Records drawn from a dataset
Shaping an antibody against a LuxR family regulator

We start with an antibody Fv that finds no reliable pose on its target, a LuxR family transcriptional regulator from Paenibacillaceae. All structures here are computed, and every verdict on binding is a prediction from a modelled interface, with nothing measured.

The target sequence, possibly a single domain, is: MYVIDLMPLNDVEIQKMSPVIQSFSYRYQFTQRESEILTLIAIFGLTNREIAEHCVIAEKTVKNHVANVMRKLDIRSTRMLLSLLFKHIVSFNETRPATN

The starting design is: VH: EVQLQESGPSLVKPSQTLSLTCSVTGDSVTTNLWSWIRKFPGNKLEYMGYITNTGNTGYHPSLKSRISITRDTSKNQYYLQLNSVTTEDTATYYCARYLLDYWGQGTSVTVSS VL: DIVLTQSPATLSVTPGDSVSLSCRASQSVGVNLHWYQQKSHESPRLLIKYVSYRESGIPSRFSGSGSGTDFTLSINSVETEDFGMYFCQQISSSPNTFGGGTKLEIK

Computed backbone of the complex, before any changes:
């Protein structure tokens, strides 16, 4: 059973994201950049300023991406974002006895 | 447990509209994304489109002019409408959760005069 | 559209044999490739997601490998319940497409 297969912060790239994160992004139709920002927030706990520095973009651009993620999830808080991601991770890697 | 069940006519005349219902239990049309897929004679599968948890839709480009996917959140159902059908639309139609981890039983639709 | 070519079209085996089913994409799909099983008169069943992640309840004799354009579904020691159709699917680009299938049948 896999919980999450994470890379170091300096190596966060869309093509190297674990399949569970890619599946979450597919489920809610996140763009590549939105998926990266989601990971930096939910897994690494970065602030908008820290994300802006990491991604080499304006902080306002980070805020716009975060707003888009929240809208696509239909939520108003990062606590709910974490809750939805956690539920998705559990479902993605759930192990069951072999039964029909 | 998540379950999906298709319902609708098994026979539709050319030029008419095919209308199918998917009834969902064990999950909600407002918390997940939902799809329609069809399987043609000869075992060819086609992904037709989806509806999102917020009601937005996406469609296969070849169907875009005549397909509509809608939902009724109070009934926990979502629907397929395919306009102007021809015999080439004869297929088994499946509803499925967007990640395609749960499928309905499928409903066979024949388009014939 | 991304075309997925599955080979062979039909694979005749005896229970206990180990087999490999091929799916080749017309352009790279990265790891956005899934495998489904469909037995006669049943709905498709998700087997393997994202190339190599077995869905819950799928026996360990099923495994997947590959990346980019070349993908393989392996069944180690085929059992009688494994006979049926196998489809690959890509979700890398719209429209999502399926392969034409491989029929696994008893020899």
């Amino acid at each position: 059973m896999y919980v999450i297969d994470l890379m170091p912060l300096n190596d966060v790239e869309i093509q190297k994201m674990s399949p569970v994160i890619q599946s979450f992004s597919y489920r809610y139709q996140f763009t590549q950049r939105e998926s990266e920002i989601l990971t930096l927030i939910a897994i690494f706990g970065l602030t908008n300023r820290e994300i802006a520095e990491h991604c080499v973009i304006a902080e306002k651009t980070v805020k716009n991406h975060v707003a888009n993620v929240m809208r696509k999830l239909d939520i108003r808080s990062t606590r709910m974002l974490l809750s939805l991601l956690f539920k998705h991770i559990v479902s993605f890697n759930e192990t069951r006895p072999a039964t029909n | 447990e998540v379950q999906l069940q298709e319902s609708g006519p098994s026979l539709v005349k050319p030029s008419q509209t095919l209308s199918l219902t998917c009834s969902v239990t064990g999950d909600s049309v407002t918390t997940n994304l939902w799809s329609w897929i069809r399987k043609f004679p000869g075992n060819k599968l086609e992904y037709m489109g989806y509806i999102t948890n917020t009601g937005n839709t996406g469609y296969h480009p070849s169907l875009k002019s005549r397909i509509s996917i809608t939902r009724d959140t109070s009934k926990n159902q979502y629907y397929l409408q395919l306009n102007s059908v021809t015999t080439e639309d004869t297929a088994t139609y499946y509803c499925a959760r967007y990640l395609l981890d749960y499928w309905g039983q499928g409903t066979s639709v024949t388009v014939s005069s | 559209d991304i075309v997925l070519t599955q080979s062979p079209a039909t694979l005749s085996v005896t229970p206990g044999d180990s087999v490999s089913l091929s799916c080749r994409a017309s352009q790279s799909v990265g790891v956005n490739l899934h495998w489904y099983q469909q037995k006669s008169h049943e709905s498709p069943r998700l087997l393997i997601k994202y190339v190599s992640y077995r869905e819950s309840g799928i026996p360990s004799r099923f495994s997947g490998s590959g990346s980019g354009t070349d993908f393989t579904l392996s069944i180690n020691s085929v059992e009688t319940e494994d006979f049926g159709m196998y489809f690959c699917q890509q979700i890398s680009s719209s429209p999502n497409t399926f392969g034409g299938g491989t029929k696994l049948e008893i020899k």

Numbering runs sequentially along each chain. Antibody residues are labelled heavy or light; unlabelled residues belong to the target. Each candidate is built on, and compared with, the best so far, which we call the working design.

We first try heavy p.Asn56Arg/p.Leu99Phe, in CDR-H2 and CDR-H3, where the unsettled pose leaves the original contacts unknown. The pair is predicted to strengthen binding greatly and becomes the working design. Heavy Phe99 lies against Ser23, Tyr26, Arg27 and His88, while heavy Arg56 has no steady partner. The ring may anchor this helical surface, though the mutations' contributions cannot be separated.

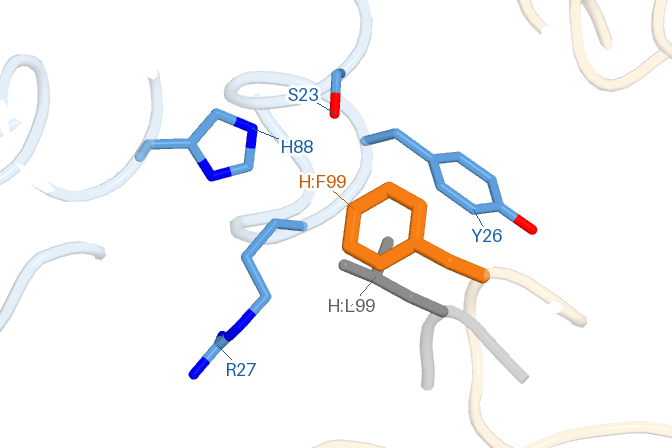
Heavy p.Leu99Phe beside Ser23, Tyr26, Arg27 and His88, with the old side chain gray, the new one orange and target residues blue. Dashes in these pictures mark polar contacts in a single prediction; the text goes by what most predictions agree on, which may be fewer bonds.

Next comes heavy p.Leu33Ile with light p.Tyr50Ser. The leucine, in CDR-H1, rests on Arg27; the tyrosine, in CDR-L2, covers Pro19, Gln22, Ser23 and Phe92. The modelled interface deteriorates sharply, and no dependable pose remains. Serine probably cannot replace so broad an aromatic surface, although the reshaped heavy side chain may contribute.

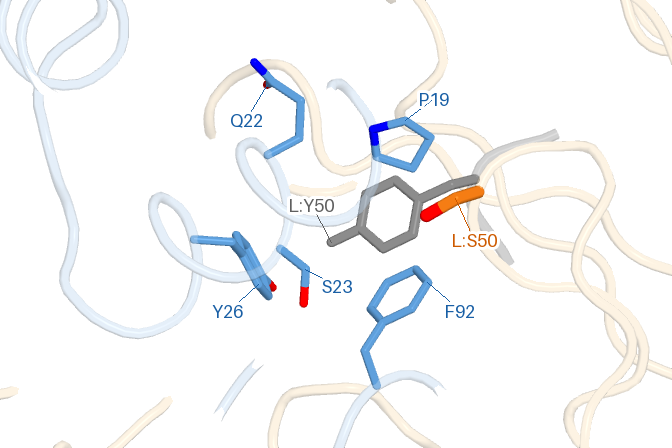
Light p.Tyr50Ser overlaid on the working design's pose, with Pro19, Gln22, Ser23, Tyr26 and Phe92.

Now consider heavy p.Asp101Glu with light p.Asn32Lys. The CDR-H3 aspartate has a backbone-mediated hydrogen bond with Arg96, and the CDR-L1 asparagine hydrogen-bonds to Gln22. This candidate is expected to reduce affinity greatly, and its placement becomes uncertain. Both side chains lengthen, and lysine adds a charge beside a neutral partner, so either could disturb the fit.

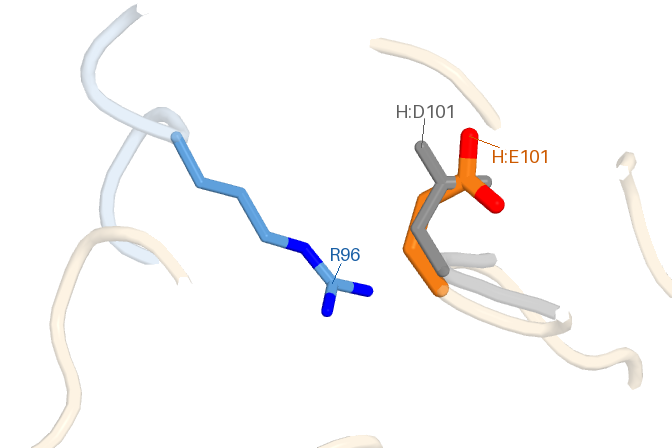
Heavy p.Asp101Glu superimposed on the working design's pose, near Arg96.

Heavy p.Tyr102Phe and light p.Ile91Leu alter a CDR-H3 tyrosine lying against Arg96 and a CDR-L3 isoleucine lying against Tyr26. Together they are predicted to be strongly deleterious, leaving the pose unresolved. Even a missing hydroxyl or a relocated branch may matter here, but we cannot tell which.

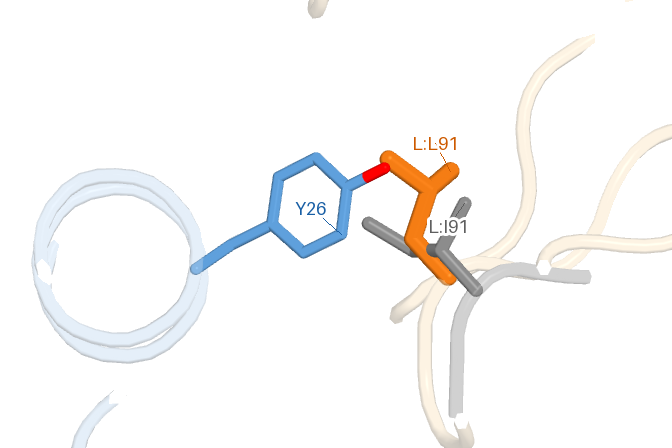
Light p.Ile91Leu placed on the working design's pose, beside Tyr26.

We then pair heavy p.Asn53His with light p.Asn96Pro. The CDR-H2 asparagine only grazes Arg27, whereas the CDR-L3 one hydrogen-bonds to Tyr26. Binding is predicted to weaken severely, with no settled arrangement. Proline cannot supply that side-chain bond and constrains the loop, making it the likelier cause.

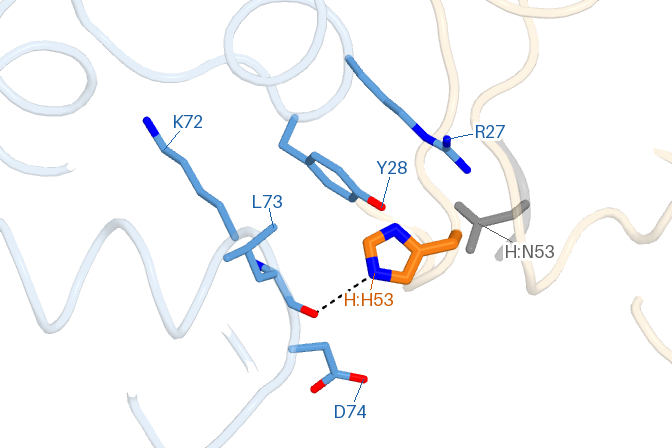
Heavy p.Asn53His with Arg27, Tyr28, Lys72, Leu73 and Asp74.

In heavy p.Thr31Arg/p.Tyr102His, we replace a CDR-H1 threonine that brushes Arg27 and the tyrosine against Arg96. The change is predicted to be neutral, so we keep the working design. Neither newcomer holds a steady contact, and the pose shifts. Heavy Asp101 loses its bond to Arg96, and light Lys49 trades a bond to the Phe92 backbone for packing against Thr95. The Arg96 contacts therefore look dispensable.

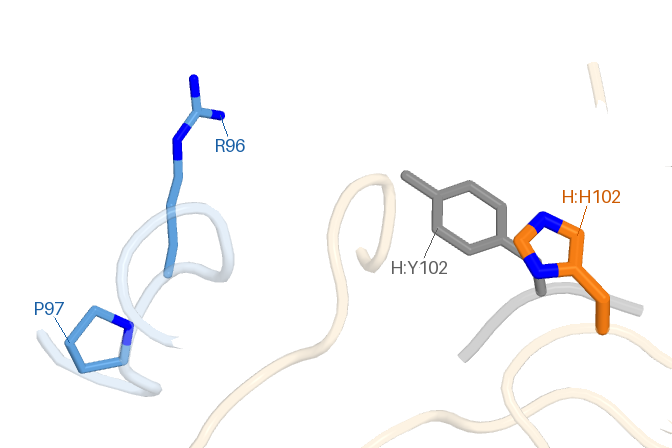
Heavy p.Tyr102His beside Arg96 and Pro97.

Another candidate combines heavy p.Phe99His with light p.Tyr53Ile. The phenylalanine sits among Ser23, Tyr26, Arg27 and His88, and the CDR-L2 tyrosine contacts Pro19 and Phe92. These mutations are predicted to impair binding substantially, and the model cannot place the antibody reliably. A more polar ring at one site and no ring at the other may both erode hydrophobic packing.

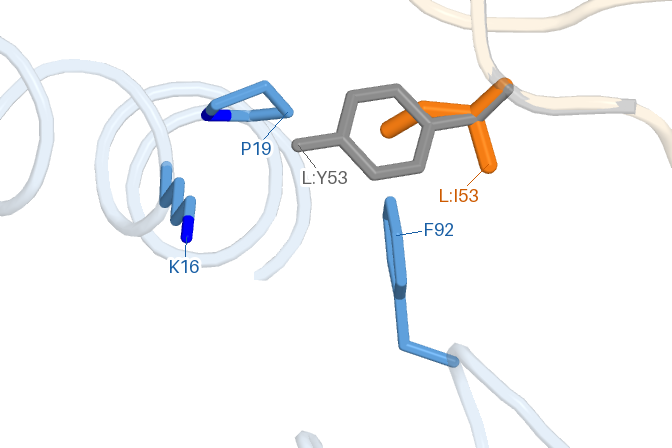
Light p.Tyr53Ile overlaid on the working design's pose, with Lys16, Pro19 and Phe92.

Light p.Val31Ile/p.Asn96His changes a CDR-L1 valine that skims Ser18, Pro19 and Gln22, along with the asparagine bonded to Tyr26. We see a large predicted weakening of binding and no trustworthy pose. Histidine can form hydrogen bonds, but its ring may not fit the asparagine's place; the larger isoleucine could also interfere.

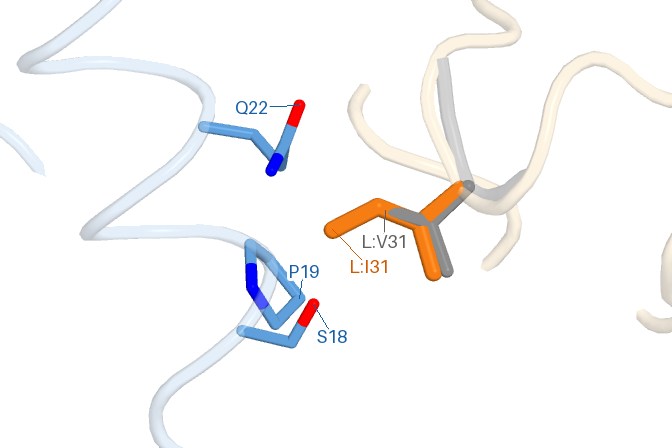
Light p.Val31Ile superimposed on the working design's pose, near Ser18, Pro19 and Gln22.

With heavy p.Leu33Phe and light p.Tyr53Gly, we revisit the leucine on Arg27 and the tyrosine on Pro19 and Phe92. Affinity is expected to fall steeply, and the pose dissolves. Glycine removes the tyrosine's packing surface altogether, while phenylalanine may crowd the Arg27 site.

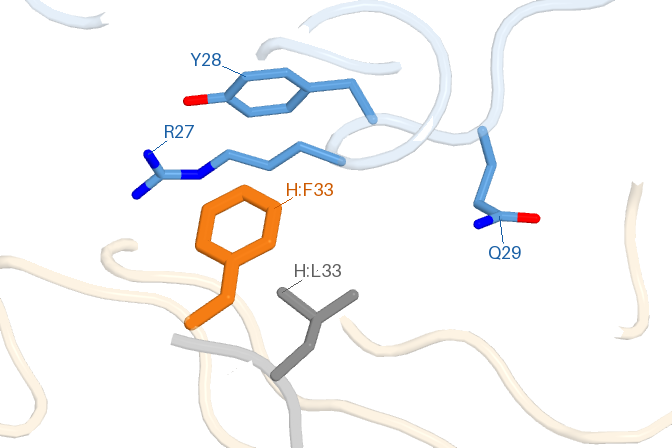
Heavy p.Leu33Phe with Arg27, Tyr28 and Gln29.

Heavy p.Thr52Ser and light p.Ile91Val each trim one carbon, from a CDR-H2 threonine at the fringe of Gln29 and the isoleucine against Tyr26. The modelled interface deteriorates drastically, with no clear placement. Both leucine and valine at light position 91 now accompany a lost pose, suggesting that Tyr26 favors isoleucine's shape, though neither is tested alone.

▸ **Required action**:
Return a word-for-word copy of the lines above from the one holding "The target sequence, possibly" through the one holding "Computed backbone of", with both of them included and nothing besides.

▸ **Response for this exercise**:
The target sequence, possibly a single domain, is: MYVIDLMPLNDVEIQKMSPVIQSFSYRYQFTQRESEILTLIAIFGLTNREIAEHCVIAEKTVKNHVANVMRKLDIRSTRMLLSLLFKHIVSFNETRPATN

The starting design is: VH: EVQLQESGPSLVKPSQTLSLTCSVTGDSVTTNLWSWIRKFPGNKLEYMGYITNTGNTGYHPSLKSRISITRDTSKNQYYLQLNSVTTEDTATYYCARYLLDYWGQGTSVTVSS VL: DIVLTQSPATLSVTPGDSVSLSCRASQSVGVNLHWYQQKSHESPRLLIKYVSYRESGIPSRFSGSGSGTDFTLSINSVETEDFGMYFCQQISSSPNTFGGGTKLEIK

Computed backbone of the complex, before any changes:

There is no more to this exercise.